* Task details: Set down exactly the lines running from the one with "## 10. S50Y" to the last line of the listing below, both included, and skip every picture.

* Data supplied:
◇ ◇ ◇ ◇
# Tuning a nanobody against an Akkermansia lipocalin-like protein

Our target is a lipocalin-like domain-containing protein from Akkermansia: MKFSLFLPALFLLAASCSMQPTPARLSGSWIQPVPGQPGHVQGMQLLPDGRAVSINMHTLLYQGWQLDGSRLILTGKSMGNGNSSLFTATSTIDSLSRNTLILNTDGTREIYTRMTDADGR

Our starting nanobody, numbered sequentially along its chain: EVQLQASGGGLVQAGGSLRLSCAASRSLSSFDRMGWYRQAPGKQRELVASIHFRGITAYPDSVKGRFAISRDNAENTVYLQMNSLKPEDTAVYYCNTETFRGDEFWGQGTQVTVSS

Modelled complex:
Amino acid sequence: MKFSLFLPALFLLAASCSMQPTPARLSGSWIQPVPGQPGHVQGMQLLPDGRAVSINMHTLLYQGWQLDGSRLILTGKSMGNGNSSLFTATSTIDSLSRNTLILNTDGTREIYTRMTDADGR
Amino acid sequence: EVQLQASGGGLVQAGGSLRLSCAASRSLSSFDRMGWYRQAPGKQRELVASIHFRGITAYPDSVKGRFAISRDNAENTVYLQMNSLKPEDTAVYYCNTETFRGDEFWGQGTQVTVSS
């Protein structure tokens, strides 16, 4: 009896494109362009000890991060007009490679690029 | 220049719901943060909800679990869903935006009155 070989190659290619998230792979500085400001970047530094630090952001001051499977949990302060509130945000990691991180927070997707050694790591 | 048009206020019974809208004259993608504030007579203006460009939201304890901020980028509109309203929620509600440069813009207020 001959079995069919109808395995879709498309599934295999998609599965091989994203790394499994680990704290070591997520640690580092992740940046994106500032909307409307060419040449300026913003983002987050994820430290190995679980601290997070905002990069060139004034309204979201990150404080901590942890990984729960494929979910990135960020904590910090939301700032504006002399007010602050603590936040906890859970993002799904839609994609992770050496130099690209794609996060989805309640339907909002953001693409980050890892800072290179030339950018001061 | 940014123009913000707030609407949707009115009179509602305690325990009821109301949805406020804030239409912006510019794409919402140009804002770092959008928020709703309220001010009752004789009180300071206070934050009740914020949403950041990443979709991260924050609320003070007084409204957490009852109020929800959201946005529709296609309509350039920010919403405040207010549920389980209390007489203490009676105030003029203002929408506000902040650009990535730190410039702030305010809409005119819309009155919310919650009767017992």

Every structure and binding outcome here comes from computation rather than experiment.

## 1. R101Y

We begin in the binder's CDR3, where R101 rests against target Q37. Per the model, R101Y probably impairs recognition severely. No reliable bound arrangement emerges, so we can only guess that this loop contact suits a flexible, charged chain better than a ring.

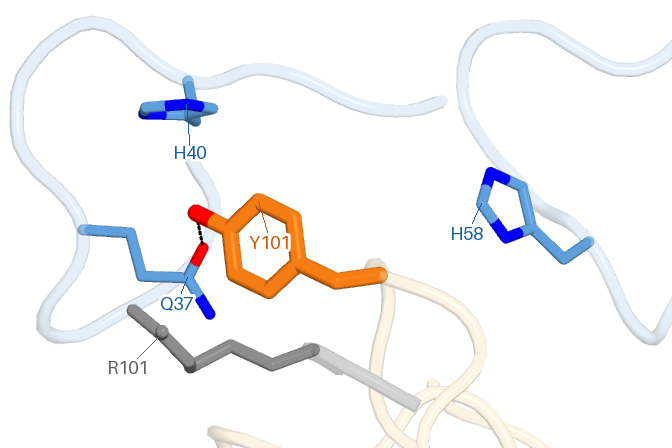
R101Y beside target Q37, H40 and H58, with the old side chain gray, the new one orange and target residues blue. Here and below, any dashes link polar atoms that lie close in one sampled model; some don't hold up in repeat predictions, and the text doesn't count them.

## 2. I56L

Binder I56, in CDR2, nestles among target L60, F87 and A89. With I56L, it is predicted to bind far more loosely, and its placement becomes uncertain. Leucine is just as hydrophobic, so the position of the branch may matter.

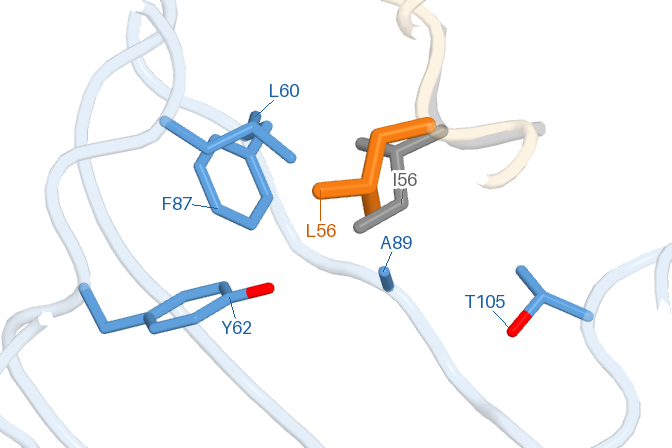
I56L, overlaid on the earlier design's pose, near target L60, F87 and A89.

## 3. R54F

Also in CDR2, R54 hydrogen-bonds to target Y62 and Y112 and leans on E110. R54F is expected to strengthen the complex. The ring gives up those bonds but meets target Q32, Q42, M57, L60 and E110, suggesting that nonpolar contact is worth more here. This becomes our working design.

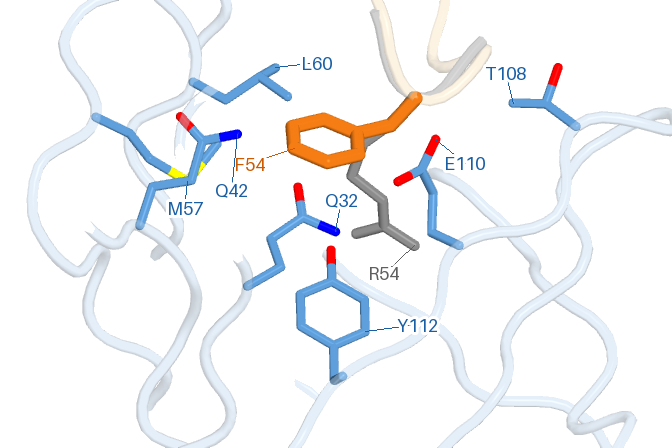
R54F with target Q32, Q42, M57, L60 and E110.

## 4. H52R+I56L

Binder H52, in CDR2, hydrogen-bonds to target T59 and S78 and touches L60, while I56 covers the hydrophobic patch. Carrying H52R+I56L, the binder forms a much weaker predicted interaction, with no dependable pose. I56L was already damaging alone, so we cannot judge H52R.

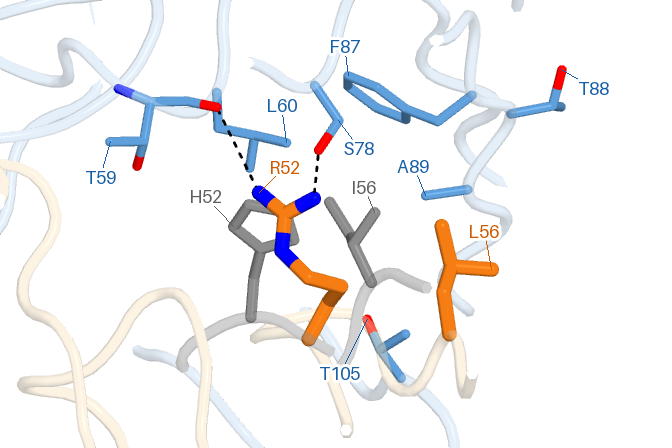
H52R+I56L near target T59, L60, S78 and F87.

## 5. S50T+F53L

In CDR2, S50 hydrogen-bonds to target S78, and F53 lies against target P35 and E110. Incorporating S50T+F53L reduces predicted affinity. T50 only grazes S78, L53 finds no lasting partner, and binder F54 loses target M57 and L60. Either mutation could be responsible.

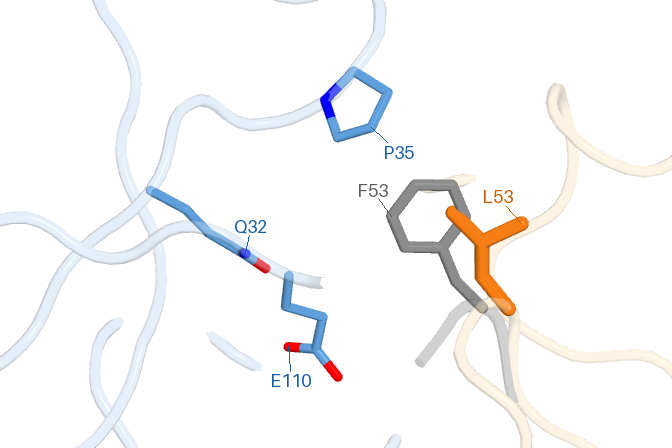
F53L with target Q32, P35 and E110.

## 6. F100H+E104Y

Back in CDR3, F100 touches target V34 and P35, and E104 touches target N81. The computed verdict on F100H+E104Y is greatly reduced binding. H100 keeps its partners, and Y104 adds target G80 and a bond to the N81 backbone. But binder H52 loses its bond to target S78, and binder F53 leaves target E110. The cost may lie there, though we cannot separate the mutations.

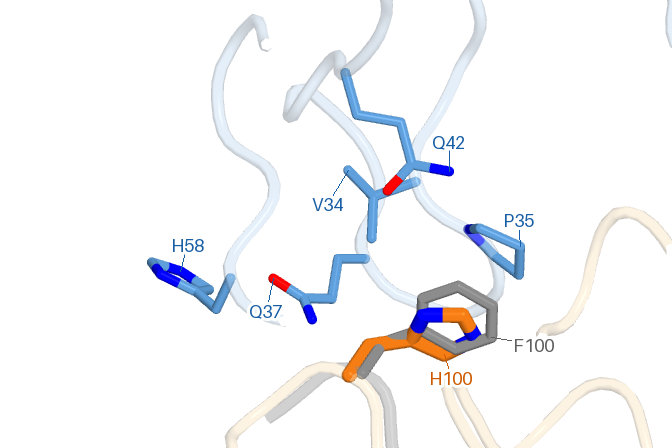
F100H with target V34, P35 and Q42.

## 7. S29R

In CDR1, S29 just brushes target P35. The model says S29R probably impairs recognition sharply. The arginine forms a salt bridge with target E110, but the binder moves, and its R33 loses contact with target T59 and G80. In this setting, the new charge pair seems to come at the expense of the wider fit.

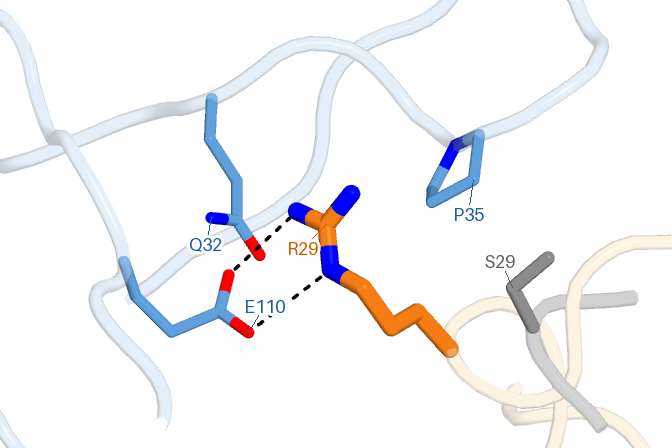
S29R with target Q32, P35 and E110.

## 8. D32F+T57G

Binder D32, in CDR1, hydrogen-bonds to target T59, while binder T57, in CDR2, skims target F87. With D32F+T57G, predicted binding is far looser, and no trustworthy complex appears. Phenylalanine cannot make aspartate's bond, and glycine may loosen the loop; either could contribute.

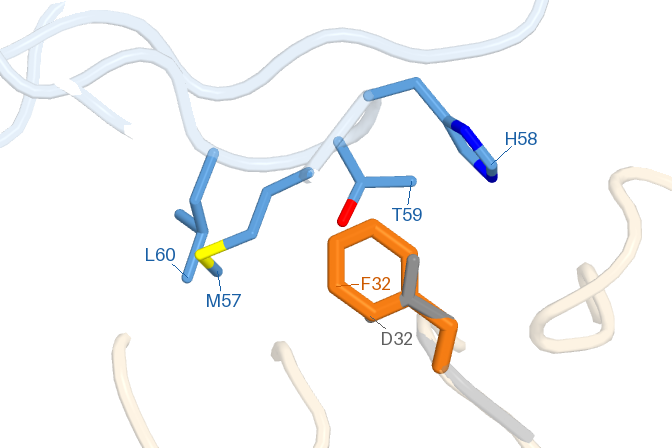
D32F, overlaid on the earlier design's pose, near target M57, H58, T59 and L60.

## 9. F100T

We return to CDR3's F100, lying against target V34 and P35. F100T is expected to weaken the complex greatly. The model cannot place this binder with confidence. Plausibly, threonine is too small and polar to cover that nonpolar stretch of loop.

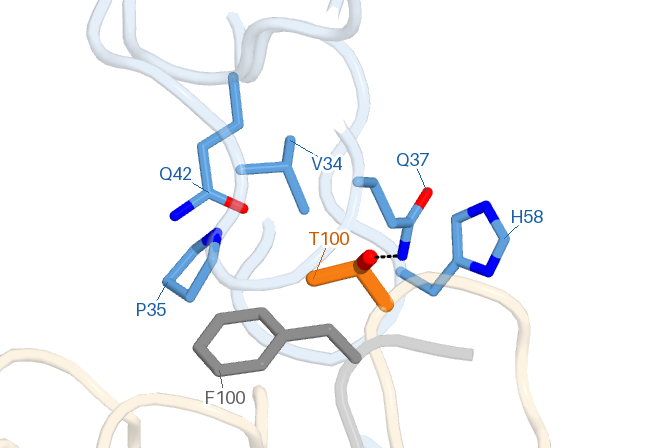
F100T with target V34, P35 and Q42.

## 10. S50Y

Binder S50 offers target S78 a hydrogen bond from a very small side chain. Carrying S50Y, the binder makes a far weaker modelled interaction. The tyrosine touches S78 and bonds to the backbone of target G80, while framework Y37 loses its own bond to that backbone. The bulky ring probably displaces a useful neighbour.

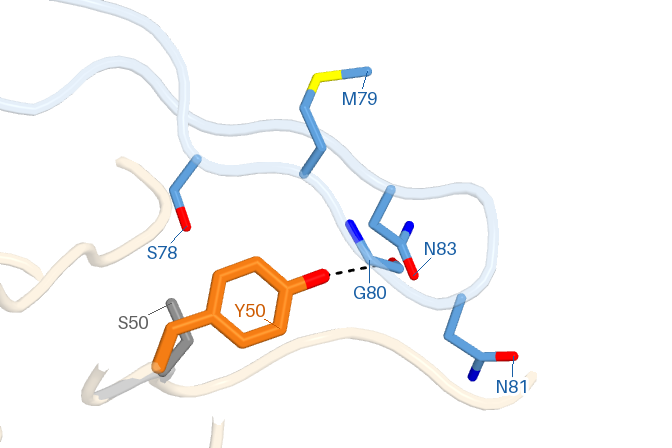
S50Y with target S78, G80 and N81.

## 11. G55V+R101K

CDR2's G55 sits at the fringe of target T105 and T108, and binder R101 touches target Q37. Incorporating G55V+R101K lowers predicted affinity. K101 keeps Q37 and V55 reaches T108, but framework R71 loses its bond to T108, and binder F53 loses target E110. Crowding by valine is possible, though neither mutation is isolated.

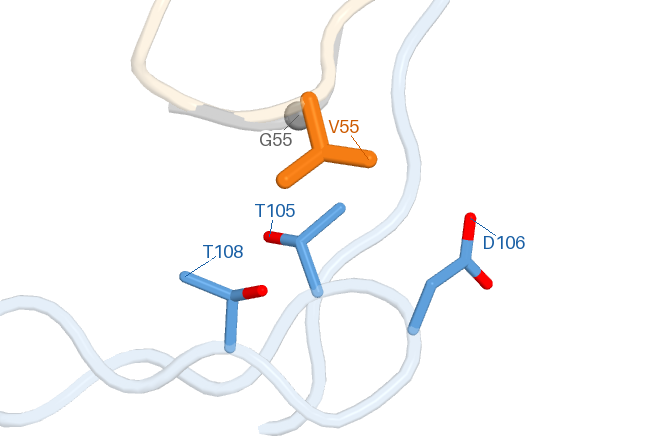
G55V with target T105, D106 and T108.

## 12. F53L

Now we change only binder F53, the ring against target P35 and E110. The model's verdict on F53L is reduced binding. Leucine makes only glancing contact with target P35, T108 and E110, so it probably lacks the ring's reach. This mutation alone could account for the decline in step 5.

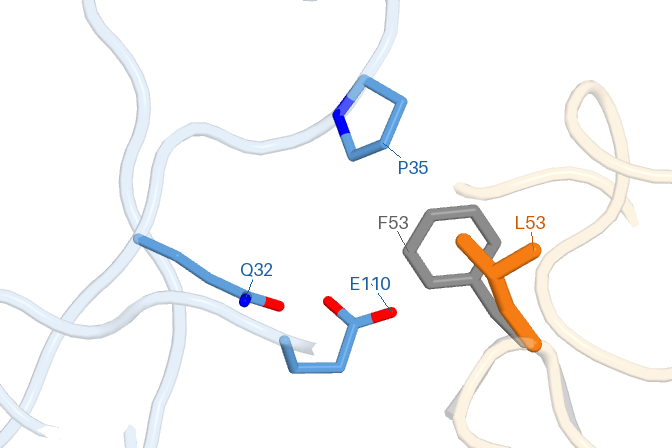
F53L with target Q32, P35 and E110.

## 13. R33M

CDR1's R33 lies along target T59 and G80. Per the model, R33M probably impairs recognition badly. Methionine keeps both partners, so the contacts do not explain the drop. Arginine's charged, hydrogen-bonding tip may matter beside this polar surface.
◇ ◇ ◇ ◇
* Task solution:
## 10. S50Y

Binder S50 offers target S78 a hydrogen bond from a very small side chain. Carrying S50Y, the binder makes a far weaker modelled interaction. The tyrosine touches S78 and bonds to the backbone of target G80, while framework Y37 loses its own bond to that backbone. The bulky ring probably displaces a useful neighbour.

S50Y with target S78, G80 and N81.

## 11. G55V+R101K

CDR2's G55 sits at the fringe of target T105 and T108, and binder R101 touches target Q37. Incorporating G55V+R101K lowers predicted affinity. K101 keeps Q37 and V55 reaches T108, but framework R71 loses its bond to T108, and binder F53 loses target E110. Crowding by valine is possible, though neither mutation is isolated.

G55V with target T105, D106 and T108.

## 12. F53L

Now we change only binder F53, the ring against target P35 and E110. The model's verdict on F53L is reduced binding. Leucine makes only glancing contact with target P35, T108 and E110, so it probably lacks the ring's reach. This mutation alone could account for the decline in step 5.

F53L with target Q32, P35 and E110.

## 13. R33M

CDR1's R33 lies along target T59 and G80. Per the model, R33M probably impairs recognition badly. Methionine keeps both partners, so the contacts do not explain the drop. Arginine's charged, hydrogen-bonding tip may matter beside this polar surface.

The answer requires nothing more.